Exercise aim
Within the listing below, please copy exactly the lines between the line holding "Residues are numbered" and the line holding "Asn58→Arg is shown", inclusive.
[[ Record excerpts, beginning ]]
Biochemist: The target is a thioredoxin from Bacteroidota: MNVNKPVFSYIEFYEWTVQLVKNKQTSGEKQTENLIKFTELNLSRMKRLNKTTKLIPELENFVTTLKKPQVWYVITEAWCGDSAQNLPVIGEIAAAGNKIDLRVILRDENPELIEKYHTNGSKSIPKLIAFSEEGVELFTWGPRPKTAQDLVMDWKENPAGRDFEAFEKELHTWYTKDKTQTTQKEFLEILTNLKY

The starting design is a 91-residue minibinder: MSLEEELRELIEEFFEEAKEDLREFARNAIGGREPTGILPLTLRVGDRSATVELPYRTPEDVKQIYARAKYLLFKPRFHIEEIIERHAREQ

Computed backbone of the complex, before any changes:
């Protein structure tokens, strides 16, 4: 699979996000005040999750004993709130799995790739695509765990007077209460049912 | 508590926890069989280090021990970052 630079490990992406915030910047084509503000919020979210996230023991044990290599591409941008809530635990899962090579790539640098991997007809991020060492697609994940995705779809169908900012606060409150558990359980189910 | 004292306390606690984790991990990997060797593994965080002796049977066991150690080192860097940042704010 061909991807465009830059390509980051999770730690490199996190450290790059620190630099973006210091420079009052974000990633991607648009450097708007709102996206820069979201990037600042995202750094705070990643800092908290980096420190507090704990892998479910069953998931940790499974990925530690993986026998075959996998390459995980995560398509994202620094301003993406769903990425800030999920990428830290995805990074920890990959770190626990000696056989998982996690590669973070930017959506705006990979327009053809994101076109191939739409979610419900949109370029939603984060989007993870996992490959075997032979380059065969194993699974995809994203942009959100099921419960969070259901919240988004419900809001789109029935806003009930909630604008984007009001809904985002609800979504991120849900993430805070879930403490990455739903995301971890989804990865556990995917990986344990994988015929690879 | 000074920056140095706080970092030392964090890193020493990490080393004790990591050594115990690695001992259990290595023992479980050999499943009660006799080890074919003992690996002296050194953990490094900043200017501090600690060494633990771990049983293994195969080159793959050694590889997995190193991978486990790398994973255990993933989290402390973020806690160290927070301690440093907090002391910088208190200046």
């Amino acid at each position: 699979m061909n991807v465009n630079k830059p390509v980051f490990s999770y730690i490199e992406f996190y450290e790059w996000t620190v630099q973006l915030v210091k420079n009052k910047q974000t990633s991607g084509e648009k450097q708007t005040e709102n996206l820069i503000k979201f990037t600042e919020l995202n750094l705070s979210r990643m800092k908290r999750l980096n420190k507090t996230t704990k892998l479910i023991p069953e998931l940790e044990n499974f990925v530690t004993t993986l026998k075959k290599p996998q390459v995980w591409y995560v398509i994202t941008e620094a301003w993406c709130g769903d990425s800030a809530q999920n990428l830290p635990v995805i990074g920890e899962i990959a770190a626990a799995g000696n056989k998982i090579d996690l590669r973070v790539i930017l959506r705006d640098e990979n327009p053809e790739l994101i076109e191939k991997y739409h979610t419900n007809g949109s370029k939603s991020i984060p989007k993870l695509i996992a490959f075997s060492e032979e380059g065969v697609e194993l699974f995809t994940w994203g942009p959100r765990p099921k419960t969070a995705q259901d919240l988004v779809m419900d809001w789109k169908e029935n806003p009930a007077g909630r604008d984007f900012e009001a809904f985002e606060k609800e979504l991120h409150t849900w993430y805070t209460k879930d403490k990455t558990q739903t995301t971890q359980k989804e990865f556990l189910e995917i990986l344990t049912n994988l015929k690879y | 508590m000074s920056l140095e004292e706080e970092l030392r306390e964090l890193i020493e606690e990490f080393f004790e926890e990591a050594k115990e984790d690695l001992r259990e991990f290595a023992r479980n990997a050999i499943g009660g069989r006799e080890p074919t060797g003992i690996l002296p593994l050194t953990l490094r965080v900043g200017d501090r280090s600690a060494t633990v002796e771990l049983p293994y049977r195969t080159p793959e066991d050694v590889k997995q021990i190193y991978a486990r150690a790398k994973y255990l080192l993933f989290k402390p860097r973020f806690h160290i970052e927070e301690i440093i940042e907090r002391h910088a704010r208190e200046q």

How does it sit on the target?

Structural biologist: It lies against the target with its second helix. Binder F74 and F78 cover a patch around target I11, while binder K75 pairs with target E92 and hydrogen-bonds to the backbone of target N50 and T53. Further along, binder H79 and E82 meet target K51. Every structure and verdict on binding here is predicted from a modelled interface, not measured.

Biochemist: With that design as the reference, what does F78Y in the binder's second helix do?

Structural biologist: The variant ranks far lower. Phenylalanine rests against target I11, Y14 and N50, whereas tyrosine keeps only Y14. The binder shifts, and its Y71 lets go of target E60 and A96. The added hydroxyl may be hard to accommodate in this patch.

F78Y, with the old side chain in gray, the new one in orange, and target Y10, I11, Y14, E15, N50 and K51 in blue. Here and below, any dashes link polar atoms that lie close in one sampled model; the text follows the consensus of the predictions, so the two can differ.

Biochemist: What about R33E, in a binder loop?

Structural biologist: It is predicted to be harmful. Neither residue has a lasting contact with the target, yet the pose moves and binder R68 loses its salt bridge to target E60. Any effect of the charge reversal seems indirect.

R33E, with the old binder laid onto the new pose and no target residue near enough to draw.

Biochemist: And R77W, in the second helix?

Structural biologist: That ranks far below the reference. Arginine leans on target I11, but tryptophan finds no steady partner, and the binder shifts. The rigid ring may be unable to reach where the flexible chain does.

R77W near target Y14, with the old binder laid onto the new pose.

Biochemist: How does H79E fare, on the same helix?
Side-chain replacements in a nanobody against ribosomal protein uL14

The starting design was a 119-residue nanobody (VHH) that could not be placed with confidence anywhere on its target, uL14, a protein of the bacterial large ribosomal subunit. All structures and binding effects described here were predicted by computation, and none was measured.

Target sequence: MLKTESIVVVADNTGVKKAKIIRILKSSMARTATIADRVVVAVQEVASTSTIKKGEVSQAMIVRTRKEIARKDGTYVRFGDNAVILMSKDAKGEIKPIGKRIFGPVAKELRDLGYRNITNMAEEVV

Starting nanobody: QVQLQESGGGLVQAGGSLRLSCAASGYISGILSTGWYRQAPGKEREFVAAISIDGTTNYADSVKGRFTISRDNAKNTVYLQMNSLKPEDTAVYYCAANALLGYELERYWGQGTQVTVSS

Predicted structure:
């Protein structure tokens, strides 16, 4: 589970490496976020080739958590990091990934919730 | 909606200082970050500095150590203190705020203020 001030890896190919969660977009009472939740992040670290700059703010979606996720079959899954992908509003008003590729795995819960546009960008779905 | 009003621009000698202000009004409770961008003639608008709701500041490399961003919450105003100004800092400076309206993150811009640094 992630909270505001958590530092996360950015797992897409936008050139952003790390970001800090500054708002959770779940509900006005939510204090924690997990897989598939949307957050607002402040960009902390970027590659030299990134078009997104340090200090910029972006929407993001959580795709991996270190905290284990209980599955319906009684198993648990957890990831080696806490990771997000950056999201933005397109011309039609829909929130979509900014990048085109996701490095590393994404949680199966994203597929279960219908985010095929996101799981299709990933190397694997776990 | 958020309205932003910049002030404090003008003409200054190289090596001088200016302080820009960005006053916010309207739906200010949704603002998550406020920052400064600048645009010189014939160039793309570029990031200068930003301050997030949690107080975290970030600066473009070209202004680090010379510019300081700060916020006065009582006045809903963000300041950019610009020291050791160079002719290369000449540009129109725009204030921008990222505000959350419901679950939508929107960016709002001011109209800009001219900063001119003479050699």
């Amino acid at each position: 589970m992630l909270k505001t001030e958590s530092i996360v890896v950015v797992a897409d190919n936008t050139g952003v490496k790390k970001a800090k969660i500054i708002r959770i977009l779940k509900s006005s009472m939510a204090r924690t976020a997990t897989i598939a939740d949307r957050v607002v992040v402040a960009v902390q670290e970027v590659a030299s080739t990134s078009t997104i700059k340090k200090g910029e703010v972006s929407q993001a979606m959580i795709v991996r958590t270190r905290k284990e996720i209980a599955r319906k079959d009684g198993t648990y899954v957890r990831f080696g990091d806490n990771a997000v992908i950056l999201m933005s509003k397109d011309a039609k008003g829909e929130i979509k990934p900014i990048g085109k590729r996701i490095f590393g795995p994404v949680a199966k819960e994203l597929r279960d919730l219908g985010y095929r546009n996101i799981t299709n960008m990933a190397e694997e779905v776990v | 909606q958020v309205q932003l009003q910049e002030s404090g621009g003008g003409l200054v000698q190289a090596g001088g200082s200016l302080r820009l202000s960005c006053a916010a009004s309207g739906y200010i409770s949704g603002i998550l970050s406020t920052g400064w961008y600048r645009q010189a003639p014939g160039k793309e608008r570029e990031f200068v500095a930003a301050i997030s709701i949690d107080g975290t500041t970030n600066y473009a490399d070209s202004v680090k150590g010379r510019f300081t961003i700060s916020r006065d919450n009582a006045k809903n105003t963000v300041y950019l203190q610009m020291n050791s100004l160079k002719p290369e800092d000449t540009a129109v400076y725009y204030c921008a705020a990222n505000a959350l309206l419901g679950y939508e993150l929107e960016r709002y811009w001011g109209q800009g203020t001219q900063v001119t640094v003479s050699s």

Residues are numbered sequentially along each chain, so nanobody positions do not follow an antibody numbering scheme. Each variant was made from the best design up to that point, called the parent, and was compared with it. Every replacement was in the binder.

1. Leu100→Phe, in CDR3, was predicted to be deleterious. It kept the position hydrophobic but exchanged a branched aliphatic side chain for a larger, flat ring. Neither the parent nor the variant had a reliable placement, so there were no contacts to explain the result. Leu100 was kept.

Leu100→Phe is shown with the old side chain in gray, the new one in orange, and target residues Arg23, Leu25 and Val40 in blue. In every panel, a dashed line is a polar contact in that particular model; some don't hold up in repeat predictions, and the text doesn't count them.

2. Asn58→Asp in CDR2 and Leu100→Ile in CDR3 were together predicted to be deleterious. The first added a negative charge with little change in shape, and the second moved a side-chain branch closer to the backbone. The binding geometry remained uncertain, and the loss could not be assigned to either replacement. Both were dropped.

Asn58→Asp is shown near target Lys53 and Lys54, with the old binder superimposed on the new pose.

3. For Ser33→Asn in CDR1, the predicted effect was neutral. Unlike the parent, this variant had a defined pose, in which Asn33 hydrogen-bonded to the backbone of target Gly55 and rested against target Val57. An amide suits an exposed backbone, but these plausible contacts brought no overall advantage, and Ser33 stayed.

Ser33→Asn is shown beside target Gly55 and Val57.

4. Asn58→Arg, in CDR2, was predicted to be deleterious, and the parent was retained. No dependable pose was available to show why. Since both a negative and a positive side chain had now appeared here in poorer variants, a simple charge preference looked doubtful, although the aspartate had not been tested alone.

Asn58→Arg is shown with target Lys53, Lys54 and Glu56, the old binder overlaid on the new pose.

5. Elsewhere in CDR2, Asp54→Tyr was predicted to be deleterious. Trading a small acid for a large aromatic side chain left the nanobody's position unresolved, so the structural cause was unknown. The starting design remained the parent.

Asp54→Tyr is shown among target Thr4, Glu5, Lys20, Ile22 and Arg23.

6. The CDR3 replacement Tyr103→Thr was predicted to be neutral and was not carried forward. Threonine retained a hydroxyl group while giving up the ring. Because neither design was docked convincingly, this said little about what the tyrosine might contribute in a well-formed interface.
[[ Record excerpts, end ]]
Output of the task
Residues are numbered sequentially along each chain, so nanobody positions do not follow an antibody numbering scheme. Each variant was made from the best design up to that point, called the parent, and was compared with it. Every replacement was in the binder.

1. Leu100→Phe, in CDR3, was predicted to be deleterious. It kept the position hydrophobic but exchanged a branched aliphatic side chain for a larger, flat ring. Neither the parent nor the variant had a reliable placement, so there were no contacts to explain the result. Leu100 was kept.

Leu100→Phe is shown with the old side chain in gray, the new one in orange, and target residues Arg23, Leu25 and Val40 in blue. In every panel, a dashed line is a polar contact in that particular model; some don't hold up in repeat predictions, and the text doesn't count them.

2. Asn58→Asp in CDR2 and Leu100→Ile in CDR3 were together predicted to be deleterious. The first added a negative charge with little change in shape, and the second moved a side-chain branch closer to the backbone. The binding geometry remained uncertain, and the loss could not be assigned to either replacement. Both were dropped.

Asn58→Asp is shown near target Lys53 and Lys54, with the old binder superimposed on the new pose.

3. For Ser33→Asn in CDR1, the predicted effect was neutral. Unlike the parent, this variant had a defined pose, in which Asn33 hydrogen-bonded to the backbone of target Gly55 and rested against target Val57. An amide suits an exposed backbone, but these plausible contacts brought no overall advantage, and Ser33 stayed.

Ser33→Asn is shown beside target Gly55 and Val57.

4. Asn58→Arg, in CDR2, was predicted to be deleterious, and the parent was retained. No dependable pose was available to show why. Since both a negative and a positive side chain had now appeared here in poorer variants, a simple charge preference looked doubtful, although the aspartate had not been tested alone.

Asn58→Arg is shown with target Lys53, Lys54 and Glu56, the old binder overlaid on the new pose.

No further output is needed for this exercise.